= Dissociation of sensibility =

Dissociation of sensibility is a literary term first used by T. S. Eliot in his essay "The Metaphysical Poets." It refers to a way that, in Eliot's judgment, intellectual thought was separated from the experience of feeling in poetry during the course of the seventeenth century.

==Origin of terminology==
Eliot used the term "dissociation of sensibility" to describe how English poetry changed "between the time of Donne or Lord Herbert of Cherbury and the time of Tennyson and Browning." In "The Metaphysical Poets", Eliot attempts to define the metaphysical poet and in doing so to determine the metaphysical poet's era as well as his discernible qualities.

We may express the difference by the following theory: The poets of the seventeenth century, the successors of the dramatists of the sixteenth, possessed a mechanism of sensibility which could devour any kind of experience.

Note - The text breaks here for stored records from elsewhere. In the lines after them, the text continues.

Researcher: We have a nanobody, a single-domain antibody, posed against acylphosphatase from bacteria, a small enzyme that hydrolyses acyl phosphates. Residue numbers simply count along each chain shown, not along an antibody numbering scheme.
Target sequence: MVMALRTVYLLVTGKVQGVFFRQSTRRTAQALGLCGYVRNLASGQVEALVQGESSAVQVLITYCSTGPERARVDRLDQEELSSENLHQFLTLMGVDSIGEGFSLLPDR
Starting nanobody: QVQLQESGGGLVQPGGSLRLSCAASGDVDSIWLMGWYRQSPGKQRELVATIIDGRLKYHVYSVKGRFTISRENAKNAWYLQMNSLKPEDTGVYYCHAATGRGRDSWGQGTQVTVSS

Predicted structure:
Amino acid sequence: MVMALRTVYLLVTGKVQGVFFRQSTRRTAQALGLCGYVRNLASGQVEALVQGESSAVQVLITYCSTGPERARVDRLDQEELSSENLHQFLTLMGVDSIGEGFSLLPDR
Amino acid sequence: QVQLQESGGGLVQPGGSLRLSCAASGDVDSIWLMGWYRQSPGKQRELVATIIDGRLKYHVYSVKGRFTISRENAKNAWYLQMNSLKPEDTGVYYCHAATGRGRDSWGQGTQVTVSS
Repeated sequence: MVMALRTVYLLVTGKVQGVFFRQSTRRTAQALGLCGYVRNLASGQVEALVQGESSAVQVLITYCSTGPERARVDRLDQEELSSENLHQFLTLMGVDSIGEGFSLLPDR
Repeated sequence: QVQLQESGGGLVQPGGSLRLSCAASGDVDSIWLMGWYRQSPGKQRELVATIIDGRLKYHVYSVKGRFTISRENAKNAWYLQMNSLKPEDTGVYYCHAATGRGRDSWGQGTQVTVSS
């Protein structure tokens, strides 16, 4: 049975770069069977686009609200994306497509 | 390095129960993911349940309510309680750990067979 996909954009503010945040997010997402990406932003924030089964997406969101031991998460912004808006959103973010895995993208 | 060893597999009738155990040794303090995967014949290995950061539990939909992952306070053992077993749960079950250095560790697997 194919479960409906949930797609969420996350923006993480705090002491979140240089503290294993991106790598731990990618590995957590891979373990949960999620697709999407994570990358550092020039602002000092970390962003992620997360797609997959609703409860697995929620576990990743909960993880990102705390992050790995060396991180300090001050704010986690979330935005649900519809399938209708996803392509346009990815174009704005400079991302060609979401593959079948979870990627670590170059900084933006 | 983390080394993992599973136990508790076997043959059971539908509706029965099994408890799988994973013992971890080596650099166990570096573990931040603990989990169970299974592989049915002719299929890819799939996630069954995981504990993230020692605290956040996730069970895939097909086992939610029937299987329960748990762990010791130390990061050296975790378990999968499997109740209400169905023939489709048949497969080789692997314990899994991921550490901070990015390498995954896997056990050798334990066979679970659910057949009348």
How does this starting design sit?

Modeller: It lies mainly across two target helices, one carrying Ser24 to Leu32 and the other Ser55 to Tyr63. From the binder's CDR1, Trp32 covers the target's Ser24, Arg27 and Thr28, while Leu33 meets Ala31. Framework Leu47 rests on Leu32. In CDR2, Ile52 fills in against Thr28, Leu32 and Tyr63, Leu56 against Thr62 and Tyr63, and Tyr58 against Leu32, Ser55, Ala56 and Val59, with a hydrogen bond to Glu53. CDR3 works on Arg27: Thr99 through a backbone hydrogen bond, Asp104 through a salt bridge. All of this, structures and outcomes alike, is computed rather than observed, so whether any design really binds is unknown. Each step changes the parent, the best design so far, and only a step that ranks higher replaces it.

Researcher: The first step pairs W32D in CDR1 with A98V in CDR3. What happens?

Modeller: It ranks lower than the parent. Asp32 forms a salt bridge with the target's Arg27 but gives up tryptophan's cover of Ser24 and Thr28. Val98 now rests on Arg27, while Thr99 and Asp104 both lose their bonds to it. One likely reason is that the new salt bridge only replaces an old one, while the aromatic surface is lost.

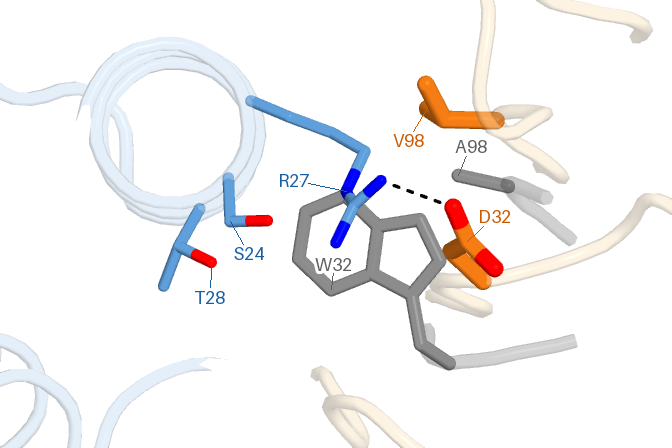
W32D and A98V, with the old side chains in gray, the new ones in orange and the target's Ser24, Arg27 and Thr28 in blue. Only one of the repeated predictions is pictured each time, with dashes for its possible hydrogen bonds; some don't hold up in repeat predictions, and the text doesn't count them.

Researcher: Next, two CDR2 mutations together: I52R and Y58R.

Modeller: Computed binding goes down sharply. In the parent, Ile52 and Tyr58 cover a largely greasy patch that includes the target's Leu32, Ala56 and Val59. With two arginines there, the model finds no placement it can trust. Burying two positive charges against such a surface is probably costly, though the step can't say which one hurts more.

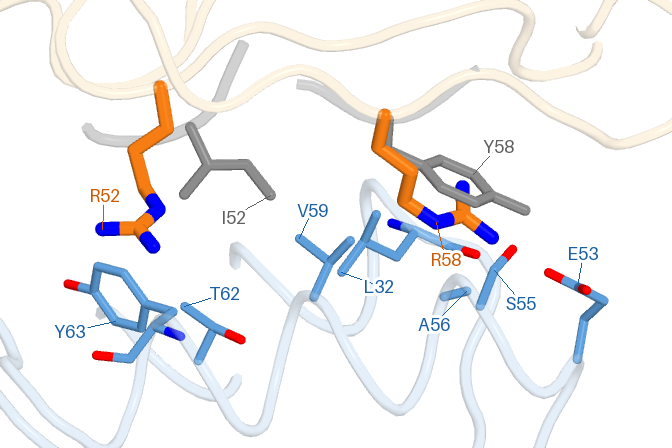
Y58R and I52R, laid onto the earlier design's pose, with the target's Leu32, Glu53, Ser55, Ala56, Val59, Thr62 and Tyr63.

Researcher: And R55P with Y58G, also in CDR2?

They are simple, artificial, difficult, or fantastic, as their predecessors were; no less nor more than Dante, Guido Cavalcanti, Guinicelli, or Cino. In the seventeenth century a dissociation of sensibility set in, from which we have never recovered; and this dissociation, as is natural, was aggravated by the influence of the two most powerful poets of the century, Milton and Dryden.

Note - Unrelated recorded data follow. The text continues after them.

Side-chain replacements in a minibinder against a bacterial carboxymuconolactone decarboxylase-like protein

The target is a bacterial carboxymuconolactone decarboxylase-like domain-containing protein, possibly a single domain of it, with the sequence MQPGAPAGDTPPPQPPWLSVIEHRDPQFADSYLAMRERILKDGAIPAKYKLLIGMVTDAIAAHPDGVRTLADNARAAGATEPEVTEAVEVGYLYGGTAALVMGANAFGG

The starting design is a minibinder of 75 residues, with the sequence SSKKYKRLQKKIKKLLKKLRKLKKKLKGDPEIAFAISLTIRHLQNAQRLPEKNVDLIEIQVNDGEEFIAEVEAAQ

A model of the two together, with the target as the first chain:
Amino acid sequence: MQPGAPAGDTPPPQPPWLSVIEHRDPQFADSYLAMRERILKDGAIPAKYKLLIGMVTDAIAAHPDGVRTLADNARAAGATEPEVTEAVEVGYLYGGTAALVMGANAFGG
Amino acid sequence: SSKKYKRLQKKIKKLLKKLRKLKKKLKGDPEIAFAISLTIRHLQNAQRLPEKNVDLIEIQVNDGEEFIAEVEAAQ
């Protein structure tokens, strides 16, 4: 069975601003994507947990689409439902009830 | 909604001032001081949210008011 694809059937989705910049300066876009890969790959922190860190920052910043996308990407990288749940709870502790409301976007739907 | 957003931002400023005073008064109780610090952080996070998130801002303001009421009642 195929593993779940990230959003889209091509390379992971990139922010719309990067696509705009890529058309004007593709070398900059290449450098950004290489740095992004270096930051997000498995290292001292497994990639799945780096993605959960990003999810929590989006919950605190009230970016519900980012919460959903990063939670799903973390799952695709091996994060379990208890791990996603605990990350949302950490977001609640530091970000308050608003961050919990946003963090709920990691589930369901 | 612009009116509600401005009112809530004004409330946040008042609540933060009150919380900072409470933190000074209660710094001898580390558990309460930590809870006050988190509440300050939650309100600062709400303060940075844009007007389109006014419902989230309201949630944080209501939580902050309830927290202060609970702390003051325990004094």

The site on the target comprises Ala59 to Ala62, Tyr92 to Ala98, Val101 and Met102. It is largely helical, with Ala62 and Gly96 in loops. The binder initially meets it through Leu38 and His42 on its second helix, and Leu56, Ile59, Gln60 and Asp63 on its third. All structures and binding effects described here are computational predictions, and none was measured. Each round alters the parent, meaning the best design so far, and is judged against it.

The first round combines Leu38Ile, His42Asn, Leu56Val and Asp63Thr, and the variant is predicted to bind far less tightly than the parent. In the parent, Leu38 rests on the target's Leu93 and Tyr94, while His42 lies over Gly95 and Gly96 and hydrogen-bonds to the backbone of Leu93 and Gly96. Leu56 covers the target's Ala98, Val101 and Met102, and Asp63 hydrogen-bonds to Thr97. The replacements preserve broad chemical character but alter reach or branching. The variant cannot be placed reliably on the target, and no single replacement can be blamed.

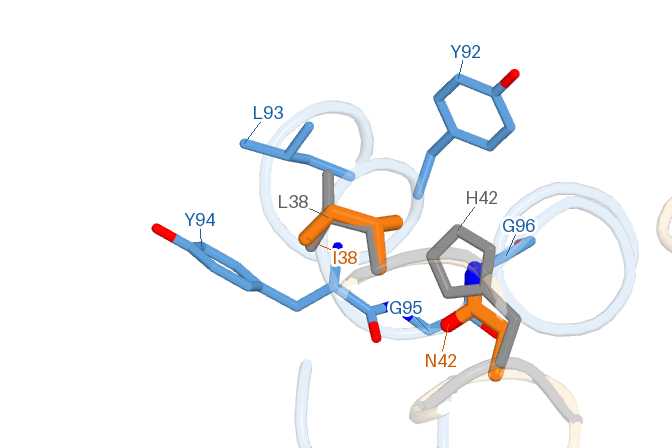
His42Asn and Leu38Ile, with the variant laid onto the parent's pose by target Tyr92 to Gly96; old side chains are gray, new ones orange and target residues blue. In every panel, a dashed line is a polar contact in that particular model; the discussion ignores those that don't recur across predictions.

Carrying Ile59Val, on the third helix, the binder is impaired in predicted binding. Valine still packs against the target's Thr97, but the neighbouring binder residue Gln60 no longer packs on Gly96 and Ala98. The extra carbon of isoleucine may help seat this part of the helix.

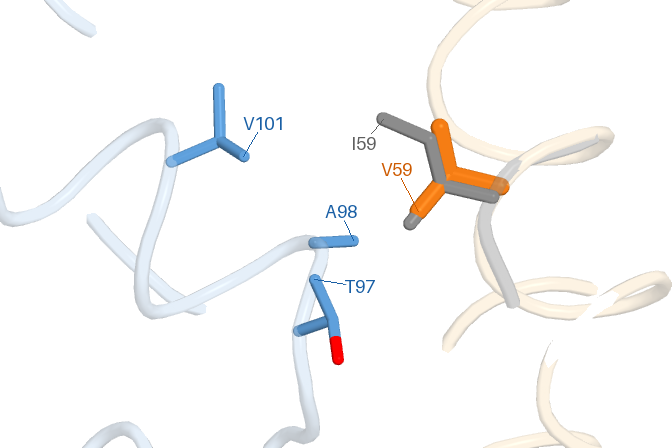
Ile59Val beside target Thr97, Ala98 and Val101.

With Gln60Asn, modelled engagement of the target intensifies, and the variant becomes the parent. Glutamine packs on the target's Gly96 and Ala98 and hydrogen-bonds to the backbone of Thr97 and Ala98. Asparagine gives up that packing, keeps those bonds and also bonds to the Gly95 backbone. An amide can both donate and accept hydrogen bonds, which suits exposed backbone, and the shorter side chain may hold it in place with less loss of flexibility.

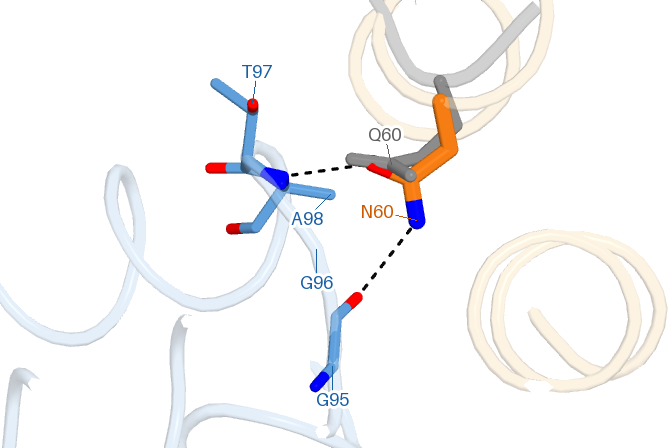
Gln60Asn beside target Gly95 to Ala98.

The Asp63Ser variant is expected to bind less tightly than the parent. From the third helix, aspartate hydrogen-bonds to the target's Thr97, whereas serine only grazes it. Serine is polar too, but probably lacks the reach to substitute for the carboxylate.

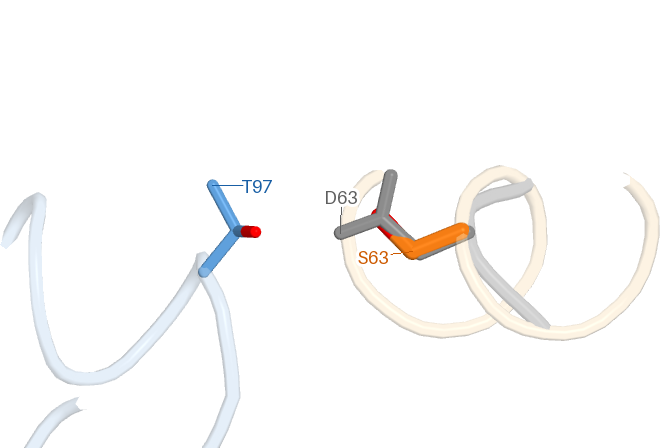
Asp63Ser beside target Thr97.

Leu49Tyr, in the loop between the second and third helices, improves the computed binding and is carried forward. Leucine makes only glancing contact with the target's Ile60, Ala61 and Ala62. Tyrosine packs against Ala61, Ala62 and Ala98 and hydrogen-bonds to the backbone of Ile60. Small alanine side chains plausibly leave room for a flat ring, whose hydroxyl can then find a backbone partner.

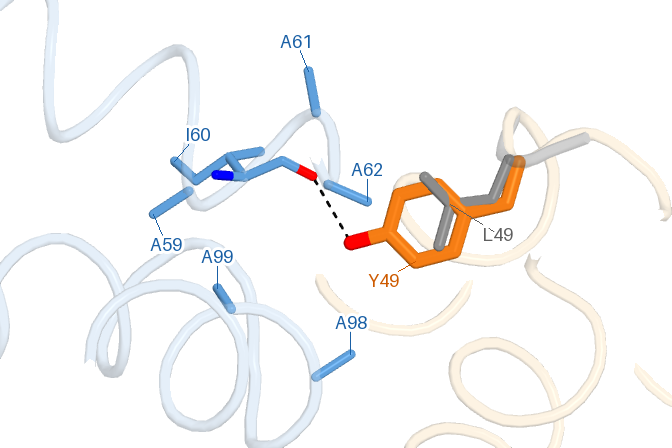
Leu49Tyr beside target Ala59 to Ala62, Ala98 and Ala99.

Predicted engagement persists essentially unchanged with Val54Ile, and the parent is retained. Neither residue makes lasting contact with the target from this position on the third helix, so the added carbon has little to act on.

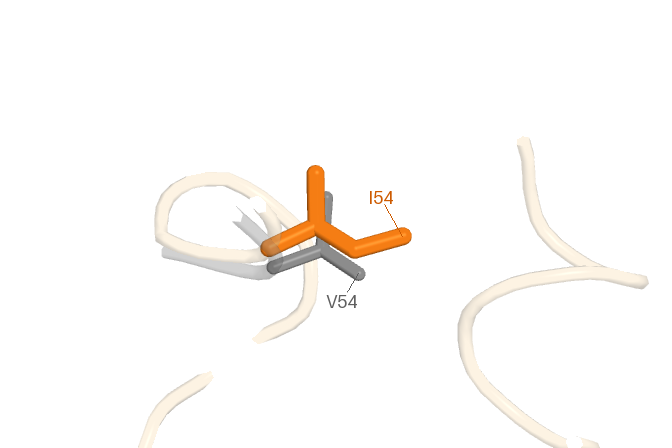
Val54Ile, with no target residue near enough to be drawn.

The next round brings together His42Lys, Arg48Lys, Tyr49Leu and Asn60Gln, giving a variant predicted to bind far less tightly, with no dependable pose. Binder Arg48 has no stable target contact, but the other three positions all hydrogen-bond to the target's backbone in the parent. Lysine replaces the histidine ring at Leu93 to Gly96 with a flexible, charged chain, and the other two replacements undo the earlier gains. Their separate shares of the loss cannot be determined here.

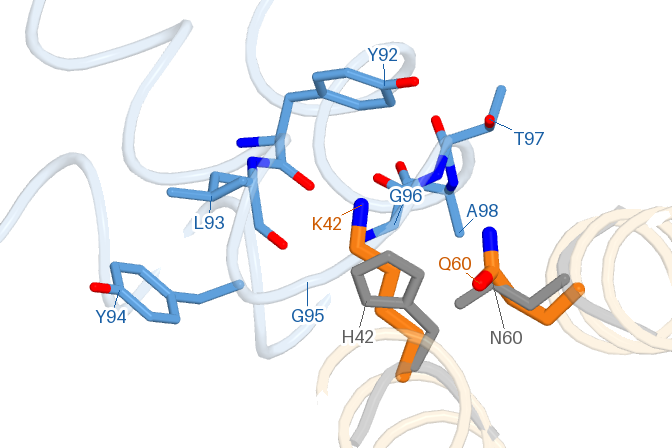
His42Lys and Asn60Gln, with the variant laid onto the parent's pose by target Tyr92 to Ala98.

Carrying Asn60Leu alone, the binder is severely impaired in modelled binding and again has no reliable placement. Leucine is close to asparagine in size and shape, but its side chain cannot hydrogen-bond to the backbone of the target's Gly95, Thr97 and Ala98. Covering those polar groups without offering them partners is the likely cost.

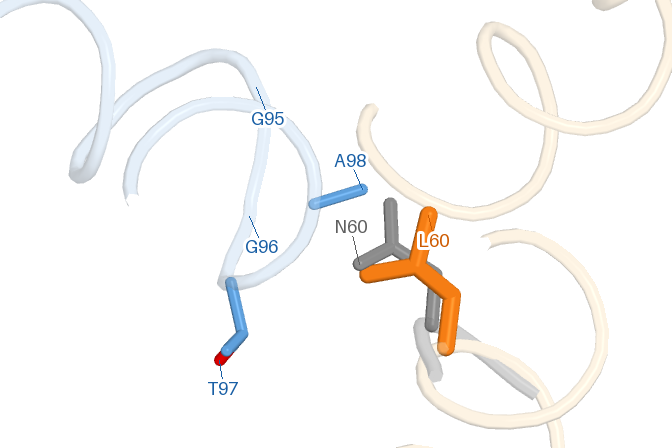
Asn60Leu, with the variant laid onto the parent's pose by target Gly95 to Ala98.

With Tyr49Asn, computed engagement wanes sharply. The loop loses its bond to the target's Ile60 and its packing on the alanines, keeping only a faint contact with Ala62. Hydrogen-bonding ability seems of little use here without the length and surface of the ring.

== Theory of dissociation of sensibility ==
The theory of dissociation of sensibility rests upon Eliot's description of the disparity in style that exists between the metaphysical poets of the sixteenth and early seventeenth century and the poets of the late seventeenth century onward. In "The Metaphysical Poets," Eliot argues that the earlier grouping of poets was "constantly amalgamating disparate experience" and thus expressing their thoughts through the experience of feeling, while the later poets did not unite their thoughts with their emotive experiences and therefore expressed thought separately from feeling. He says that the dissociation of sensibility is the reason for the "difference between the intellectual and the reflective poet." The earlier intellectual poet, Eliot writes, "possessed a mechanism of sensibility which could devour any kind of experience". When the dissociation of sensibility occurred, "[the] poets revolted against the ratiocinative, the descriptive; they thought and felt by fits, unbalanced; they reflected." Thus dissociation of sensibility is the point at which and the manner by which this change in poetic method and style occurred; it is defined by Eliot as the loss of sensation united with thought.

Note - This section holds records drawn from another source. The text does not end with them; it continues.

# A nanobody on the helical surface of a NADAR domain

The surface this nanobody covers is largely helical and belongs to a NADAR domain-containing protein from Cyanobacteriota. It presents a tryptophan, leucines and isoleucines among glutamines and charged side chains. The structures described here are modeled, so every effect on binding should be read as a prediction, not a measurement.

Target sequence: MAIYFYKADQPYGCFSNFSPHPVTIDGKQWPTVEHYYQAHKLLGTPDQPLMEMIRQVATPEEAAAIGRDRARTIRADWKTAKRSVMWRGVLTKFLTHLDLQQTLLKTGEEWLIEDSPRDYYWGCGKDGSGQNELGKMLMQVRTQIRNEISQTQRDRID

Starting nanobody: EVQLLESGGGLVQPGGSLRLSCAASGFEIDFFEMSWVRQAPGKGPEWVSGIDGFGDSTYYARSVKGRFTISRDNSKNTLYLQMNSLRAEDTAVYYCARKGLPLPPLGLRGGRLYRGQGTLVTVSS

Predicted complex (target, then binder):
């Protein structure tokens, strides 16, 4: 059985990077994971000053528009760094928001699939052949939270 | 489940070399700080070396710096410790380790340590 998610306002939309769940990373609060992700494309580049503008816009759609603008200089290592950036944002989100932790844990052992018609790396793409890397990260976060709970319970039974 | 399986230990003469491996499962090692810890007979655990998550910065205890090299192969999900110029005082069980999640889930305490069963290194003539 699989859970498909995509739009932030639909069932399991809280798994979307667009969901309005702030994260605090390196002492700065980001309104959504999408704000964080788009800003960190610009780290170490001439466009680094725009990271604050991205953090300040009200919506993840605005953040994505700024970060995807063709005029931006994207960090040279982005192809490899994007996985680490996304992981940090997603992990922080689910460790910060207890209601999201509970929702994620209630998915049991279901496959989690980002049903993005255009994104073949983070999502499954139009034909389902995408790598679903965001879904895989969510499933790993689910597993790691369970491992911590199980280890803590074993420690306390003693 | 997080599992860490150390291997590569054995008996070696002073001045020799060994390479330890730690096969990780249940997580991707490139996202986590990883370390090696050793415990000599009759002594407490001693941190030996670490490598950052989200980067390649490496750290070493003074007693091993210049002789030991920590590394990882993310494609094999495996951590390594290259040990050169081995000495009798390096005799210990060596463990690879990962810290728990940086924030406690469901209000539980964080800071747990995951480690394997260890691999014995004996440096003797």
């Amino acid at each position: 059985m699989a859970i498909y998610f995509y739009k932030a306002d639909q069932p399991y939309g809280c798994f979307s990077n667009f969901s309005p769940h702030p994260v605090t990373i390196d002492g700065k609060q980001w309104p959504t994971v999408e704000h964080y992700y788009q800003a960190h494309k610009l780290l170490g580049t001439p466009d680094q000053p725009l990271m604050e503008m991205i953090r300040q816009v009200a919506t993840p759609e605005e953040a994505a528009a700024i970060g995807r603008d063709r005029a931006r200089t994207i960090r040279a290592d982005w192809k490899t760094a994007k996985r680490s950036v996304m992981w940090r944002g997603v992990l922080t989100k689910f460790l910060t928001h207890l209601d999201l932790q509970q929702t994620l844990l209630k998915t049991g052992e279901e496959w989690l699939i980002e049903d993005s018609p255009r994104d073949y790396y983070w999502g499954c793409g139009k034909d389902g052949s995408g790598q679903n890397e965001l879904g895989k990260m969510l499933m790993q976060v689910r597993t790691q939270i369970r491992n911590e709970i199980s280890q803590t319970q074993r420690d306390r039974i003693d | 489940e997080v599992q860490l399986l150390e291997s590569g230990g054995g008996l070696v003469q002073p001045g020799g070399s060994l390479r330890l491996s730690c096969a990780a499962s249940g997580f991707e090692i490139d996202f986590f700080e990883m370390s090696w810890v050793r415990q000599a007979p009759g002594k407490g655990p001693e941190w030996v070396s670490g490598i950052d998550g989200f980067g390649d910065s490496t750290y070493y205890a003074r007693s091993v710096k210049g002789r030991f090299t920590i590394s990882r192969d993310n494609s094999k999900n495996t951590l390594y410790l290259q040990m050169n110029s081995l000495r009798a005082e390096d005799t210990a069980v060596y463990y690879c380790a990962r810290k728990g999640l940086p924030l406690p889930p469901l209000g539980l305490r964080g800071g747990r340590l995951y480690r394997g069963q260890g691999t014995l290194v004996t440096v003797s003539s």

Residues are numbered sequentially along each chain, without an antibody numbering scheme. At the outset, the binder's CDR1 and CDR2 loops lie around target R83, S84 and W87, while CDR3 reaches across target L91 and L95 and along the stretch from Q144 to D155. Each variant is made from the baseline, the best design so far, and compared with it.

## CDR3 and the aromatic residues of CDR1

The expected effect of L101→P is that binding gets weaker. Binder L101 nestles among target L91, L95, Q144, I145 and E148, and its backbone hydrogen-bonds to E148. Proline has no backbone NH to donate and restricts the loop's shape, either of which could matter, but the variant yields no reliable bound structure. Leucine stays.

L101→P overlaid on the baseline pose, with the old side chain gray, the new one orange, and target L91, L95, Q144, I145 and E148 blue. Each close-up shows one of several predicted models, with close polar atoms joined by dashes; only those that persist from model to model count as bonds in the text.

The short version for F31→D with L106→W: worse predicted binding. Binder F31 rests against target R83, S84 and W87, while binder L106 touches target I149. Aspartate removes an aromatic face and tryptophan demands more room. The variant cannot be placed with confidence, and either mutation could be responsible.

Eliot uses John Donne's poetry as the most prominent example of united sensibility and thought. He writes, "[a] thought to Donne was an experience; it modified his sensibility." Eliot's apparent appreciation of Donne's ability to unify intellectual thought and the sensation of feeling demonstrates that he believes dissociation of sensibility to be a hindrance in the progression of poetry. Eliot asserts that despite the progress of refined language, the separation between thought and emotion led to the end of an era of poetry that was "more mature" and that would "wear better" than the poetry that followed.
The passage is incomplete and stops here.